April 16 Page 31
Story: Joe Okyere. Agona Swedru
The Vice-Chancellor of the University of Cape Coast, Reverend Professor Emmanuel Addow Obeng, has stressed the need for citizens of the Central Region to mobilise home-grown investment as intervention for growth and poverty reduction in the region.
Rev. Prof. Obeng said although the region was reputed to be the tourism hub of the country, its impact on the local economy was far from satisfactory.
He said the same could be said about the region’s agricultural potential which is yet to reflect on the level of development the region has seen so far.
In a welcoming address at the opening of a regional development forum at Agona Swedru, Rev. Prof. Obeng agreed that the region’s problem lay in the lack or failure of her own people and indigenous institutions to take the lead in fully harnessing the resources nature had endowed them with, to ensure a turnaround for her local economy.
The forum was organised through the collaborative efforts of the Faculty of Social Sciences, University of Cape Coast; the Central Regional Development Commission (CEDECOM) and the Regional Coordinating Council. It had the theme “Harnessing the Resources of the Central Region for accelerated development”.
He reminded the people that the radical political interpretation of development, which argues for political action to achieve dramatic changes in the order of things, was no more tenable.
He said a more plausible thinking was that the government should create an enabling environment that would ensure sustainable, equitable and widespread private sector-led growth with an accompanying reduction in poverty levels.
He stated that beyond natural resources, socio-economic development practitioners placed a high premium on education, training and research and these were areas in which the region had a huge comparative advantage.
“As head of one of the two pubic universities in the Central Region...I cannot hide my embarrassment at our inability in the past to influence the socio-economic development of the region beyond what it is now,” he said.
Rev.

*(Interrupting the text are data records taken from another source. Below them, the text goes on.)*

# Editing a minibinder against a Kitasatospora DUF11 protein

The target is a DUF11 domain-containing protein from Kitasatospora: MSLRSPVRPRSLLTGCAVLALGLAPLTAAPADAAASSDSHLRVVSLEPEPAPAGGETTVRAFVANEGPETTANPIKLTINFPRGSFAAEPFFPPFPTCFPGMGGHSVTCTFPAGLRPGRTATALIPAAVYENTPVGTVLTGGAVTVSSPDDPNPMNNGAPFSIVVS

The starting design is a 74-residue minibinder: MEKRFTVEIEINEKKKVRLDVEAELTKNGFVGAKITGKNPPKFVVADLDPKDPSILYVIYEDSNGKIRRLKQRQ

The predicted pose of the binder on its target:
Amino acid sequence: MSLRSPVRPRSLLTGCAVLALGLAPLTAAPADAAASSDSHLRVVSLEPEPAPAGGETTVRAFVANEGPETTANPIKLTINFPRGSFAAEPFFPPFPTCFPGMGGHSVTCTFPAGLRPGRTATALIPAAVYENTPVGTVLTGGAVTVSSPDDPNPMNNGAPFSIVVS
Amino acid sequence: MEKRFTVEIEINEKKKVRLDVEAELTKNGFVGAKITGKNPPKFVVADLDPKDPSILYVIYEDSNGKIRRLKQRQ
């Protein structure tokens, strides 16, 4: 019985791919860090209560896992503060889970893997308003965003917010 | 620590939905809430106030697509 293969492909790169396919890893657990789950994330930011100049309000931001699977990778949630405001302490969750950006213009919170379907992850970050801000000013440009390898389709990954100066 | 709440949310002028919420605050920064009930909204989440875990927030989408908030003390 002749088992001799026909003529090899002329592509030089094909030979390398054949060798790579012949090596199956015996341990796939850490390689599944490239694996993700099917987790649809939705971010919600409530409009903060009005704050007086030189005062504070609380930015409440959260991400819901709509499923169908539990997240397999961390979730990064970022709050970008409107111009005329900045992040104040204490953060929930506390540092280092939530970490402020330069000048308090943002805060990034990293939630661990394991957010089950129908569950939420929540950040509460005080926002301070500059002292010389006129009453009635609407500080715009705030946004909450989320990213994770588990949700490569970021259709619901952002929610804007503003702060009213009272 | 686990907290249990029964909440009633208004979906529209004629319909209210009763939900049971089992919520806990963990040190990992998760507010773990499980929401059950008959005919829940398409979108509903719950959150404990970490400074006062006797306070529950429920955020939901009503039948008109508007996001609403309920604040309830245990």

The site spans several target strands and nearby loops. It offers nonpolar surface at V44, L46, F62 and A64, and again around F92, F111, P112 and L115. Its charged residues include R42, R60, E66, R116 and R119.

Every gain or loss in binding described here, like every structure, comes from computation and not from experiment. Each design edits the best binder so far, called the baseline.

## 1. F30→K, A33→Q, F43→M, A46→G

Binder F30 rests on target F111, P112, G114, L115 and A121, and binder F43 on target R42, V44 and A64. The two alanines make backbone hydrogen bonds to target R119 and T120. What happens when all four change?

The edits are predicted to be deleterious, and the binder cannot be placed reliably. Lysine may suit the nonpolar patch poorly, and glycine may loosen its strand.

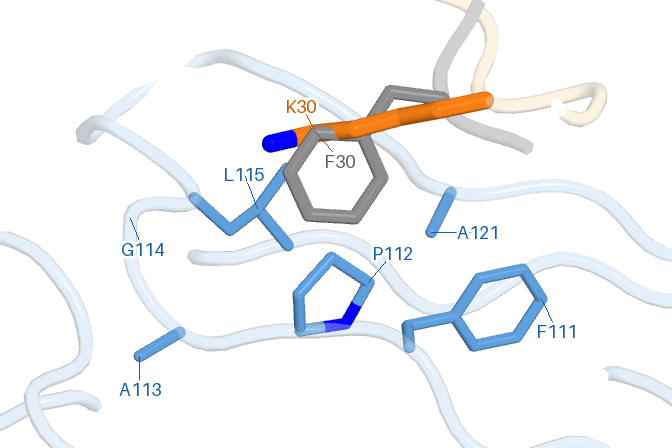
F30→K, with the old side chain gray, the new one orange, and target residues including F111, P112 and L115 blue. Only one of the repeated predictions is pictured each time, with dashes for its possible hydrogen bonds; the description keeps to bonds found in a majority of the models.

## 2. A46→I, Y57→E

Prof. Obeng said this awareness had engendered new thinking which had informed some of the new programmes and structures the university had established in the recent past, all of which had direct and indirect influences on growth, wealth creation and poverty reduction.

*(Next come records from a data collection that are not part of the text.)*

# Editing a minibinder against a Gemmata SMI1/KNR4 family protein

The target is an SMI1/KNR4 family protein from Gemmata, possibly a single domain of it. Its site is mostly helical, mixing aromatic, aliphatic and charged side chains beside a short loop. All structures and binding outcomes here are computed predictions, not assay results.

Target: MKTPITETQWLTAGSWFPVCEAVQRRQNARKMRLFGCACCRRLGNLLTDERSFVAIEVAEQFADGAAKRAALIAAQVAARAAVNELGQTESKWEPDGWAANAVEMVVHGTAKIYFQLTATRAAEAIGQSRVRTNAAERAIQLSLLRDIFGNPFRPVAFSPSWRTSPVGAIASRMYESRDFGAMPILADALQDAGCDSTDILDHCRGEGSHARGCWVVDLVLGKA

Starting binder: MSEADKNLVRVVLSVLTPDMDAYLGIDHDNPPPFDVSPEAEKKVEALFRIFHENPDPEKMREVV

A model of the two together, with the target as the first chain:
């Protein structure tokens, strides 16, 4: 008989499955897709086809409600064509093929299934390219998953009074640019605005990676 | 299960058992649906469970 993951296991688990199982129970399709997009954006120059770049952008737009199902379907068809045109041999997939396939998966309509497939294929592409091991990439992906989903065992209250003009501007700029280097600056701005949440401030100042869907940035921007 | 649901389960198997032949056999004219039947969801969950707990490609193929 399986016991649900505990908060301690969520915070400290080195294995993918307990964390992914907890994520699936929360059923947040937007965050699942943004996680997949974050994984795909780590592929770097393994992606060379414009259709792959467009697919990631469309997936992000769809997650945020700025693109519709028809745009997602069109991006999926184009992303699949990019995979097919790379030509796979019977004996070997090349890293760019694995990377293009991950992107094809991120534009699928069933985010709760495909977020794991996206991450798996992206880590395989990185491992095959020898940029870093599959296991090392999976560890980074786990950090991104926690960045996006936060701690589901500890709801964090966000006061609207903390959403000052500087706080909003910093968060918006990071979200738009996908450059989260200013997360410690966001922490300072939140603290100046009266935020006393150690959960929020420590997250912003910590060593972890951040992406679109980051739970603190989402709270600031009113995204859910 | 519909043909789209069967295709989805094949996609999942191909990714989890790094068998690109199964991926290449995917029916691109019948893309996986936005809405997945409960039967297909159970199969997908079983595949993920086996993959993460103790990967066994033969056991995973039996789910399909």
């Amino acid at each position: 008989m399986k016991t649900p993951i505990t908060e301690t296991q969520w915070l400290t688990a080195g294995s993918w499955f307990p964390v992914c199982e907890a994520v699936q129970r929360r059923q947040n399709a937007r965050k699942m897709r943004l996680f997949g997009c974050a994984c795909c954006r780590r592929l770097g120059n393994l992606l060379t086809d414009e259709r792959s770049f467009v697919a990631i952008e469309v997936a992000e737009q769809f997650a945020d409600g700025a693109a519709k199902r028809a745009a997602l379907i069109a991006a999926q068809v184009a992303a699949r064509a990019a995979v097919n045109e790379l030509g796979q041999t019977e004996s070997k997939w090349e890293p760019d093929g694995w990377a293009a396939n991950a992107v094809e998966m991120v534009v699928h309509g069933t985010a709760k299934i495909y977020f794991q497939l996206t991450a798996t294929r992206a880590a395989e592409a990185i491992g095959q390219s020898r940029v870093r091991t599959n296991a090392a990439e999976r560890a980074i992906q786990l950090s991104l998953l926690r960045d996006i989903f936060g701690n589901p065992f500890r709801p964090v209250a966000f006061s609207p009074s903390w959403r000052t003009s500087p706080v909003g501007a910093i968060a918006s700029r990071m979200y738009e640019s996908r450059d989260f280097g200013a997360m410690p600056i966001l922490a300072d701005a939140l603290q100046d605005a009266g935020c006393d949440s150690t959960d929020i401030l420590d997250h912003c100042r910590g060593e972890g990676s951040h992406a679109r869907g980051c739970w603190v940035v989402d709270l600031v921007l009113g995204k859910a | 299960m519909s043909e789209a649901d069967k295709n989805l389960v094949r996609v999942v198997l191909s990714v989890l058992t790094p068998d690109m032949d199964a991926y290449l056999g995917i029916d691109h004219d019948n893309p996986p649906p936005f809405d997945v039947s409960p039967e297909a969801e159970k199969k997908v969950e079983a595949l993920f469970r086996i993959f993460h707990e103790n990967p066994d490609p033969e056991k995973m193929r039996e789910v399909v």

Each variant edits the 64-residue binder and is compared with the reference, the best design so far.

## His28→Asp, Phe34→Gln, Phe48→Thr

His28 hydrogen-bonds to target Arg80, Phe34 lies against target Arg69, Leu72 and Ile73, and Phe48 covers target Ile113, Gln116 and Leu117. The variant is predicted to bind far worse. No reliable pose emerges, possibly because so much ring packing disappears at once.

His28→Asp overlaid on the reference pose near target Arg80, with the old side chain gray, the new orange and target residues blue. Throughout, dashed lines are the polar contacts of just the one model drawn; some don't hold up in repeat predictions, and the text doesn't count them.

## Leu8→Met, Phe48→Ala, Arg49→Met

The Central Regional Minister, Nana Ato Arthur, commended CEDECOM for spearheading the development of the region.
He underscored the need for the human resource development of the region and the role of tertiary institutions in that direction and expressed the hope that the collaboration between the stakeholders would be sustained to enhance the region’s socio-economic development.

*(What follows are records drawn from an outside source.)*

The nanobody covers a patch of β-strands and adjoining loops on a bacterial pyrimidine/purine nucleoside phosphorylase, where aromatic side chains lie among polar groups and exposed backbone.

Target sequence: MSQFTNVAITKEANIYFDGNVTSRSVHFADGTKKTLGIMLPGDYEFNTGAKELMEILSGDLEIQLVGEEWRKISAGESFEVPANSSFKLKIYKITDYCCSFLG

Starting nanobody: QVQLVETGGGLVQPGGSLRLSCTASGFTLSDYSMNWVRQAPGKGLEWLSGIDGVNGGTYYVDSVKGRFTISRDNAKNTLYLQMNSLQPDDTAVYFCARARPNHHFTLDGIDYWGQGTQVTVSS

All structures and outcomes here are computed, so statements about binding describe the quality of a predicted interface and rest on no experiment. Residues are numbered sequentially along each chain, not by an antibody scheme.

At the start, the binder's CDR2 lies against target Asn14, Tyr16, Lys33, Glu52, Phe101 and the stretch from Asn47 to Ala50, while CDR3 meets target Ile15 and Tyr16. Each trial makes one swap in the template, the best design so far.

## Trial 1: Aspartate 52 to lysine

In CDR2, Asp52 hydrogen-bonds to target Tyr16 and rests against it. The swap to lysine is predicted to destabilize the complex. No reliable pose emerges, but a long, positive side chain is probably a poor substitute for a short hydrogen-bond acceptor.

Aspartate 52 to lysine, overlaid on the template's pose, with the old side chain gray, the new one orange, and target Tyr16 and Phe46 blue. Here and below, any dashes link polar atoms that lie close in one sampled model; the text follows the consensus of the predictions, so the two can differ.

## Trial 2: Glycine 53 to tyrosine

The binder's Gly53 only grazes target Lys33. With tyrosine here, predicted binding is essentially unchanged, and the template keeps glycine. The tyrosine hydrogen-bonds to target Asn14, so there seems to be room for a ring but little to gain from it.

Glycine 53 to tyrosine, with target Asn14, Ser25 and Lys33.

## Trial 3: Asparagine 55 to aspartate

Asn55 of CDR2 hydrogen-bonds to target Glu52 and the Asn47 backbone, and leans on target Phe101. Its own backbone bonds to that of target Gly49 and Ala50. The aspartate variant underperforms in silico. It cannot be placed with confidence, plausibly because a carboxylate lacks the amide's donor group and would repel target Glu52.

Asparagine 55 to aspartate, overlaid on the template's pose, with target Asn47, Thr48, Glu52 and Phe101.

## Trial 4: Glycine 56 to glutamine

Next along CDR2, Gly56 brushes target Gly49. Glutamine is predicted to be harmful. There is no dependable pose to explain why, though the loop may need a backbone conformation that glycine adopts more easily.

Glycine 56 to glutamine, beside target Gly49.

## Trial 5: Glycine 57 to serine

The Executive Director of CEDECOM, Mr John Akowuah, said the forum was expected to enhance private sector-led development initiatives; establishment of linkages between farmers and manufacturers, and strategise for the socio-economic development of the region.
He expressed the hope that participants would achieve the objectives of the forum for the development of the region.
The Chief Executive of the Coastal Grooves Limited, Mr Daniel Danquah, suggested the formation of a “ Club 20” to support the development of the region.